§ Exercise: Only lines holding "minibinder" are wanted; copy each of them from the records below.

§ Material provided:
* * *

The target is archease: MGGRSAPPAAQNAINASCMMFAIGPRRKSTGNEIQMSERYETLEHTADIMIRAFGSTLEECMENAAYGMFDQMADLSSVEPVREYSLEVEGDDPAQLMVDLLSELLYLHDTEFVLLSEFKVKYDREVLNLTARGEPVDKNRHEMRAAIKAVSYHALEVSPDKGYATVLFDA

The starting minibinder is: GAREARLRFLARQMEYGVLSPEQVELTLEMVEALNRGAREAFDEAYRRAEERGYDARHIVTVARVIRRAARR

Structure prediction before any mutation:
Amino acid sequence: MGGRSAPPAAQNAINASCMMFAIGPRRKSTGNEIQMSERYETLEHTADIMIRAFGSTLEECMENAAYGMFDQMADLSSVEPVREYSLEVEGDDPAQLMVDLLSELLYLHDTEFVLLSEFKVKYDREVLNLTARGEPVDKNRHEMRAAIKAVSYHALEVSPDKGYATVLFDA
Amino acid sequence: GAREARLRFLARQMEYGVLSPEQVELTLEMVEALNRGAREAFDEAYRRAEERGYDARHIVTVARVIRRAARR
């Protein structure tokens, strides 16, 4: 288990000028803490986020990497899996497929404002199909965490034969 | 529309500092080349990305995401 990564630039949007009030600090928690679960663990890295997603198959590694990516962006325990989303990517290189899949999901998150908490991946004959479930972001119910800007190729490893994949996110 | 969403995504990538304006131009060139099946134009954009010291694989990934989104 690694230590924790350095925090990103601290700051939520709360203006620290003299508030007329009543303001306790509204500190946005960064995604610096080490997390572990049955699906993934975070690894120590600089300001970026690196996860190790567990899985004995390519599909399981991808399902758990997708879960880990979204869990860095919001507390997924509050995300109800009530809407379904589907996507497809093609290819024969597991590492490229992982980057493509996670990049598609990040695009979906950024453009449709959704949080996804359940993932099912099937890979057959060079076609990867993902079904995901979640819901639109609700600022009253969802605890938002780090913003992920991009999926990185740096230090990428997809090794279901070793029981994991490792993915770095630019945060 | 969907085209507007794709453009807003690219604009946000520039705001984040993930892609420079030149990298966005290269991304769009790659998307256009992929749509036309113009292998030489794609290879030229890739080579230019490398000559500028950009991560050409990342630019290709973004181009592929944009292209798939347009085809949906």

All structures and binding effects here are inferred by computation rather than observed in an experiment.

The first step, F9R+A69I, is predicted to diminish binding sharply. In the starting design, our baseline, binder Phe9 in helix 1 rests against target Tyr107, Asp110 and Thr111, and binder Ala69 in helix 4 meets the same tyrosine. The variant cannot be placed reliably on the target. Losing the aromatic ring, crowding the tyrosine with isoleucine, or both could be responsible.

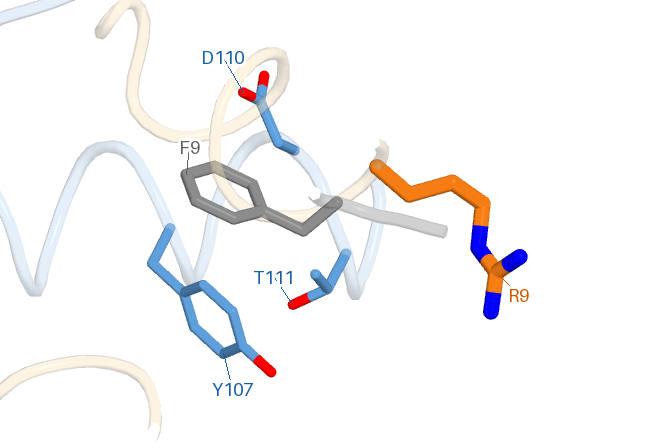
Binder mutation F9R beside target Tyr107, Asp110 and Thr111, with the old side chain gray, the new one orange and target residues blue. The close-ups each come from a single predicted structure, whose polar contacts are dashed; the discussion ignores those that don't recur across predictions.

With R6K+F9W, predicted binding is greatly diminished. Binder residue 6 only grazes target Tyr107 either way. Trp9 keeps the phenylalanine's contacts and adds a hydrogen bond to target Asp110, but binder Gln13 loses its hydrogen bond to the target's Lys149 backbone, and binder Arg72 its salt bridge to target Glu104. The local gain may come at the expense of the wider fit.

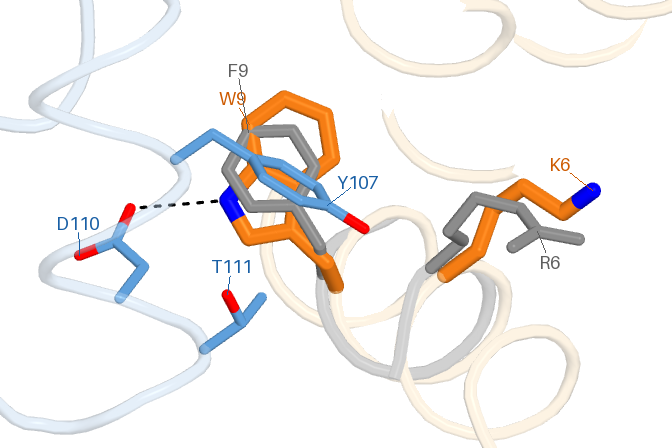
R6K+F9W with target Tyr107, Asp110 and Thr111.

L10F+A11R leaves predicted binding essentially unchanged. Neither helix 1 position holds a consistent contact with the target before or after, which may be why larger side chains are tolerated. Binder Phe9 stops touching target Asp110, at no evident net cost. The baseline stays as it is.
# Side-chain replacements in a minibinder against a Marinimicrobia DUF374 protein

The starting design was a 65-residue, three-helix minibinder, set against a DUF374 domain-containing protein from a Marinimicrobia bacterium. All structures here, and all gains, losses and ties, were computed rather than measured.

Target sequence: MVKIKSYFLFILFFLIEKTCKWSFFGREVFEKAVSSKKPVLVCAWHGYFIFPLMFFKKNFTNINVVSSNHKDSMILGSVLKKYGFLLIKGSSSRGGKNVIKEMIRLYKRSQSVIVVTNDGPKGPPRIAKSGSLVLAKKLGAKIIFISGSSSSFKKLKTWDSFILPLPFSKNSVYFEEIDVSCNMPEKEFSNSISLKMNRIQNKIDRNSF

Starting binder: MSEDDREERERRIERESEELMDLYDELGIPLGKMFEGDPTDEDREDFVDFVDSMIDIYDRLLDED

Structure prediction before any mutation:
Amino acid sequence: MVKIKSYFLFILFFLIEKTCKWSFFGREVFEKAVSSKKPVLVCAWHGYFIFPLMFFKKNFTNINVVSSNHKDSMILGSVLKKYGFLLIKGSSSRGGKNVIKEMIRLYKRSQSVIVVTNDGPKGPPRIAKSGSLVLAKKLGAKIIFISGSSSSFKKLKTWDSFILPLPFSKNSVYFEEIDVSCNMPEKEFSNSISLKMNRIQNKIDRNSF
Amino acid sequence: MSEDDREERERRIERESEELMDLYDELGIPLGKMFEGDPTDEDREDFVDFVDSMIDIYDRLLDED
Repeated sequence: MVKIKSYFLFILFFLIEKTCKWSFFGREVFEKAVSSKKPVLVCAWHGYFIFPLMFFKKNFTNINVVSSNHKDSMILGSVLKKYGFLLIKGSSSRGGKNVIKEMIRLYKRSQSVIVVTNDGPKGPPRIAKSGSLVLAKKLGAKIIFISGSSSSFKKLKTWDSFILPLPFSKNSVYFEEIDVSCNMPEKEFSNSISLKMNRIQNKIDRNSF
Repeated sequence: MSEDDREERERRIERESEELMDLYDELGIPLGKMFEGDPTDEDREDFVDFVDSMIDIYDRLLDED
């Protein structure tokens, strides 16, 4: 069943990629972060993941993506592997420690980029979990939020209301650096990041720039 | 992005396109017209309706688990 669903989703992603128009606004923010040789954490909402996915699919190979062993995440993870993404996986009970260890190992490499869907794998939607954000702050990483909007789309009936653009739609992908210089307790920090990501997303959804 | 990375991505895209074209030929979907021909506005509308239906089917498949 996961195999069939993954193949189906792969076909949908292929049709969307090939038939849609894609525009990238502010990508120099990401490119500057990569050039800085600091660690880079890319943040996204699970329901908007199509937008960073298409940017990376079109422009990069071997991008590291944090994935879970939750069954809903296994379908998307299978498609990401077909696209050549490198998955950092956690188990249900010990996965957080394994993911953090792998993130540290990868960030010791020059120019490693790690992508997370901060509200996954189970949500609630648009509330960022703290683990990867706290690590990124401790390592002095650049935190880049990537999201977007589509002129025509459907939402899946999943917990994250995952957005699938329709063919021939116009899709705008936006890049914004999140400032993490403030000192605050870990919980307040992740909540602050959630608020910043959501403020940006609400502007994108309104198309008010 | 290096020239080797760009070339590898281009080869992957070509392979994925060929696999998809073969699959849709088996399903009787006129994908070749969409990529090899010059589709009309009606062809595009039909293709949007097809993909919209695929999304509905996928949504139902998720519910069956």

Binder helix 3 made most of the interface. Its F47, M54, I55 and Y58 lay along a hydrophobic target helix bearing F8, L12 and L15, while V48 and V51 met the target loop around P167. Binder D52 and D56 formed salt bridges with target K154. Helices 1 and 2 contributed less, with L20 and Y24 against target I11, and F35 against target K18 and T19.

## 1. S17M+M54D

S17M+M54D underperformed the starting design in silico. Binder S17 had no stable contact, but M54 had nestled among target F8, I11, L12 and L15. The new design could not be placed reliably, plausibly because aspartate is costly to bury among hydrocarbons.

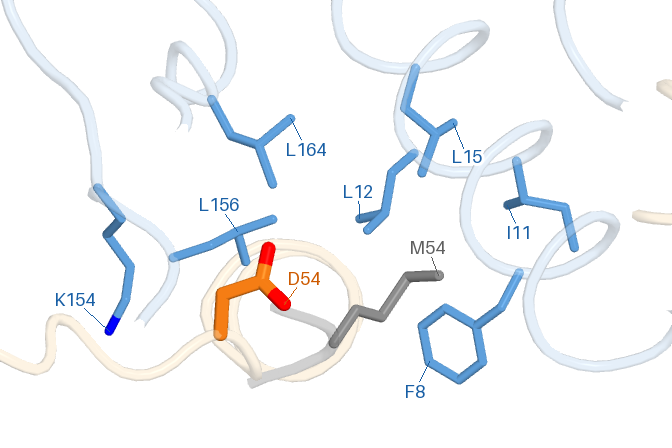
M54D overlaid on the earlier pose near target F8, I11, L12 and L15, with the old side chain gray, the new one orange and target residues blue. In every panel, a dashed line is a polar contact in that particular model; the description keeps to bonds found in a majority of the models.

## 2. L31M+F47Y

* * *

§ Reply:
The starting minibinder is: GAREARLRFLARQMEYGVLSPEQVELTLEMVEALNRGAREAFDEAYRRAEERGYDARHIVTVARVIRRAARR
# Side-chain replacements in a minibinder against a Marinimicrobia DUF374 protein
The starting design was a 65-residue, three-helix minibinder, set against a DUF374 domain-containing protein from a Marinimicrobia bacterium. All structures here, and all gains, losses and ties, were computed rather than measured.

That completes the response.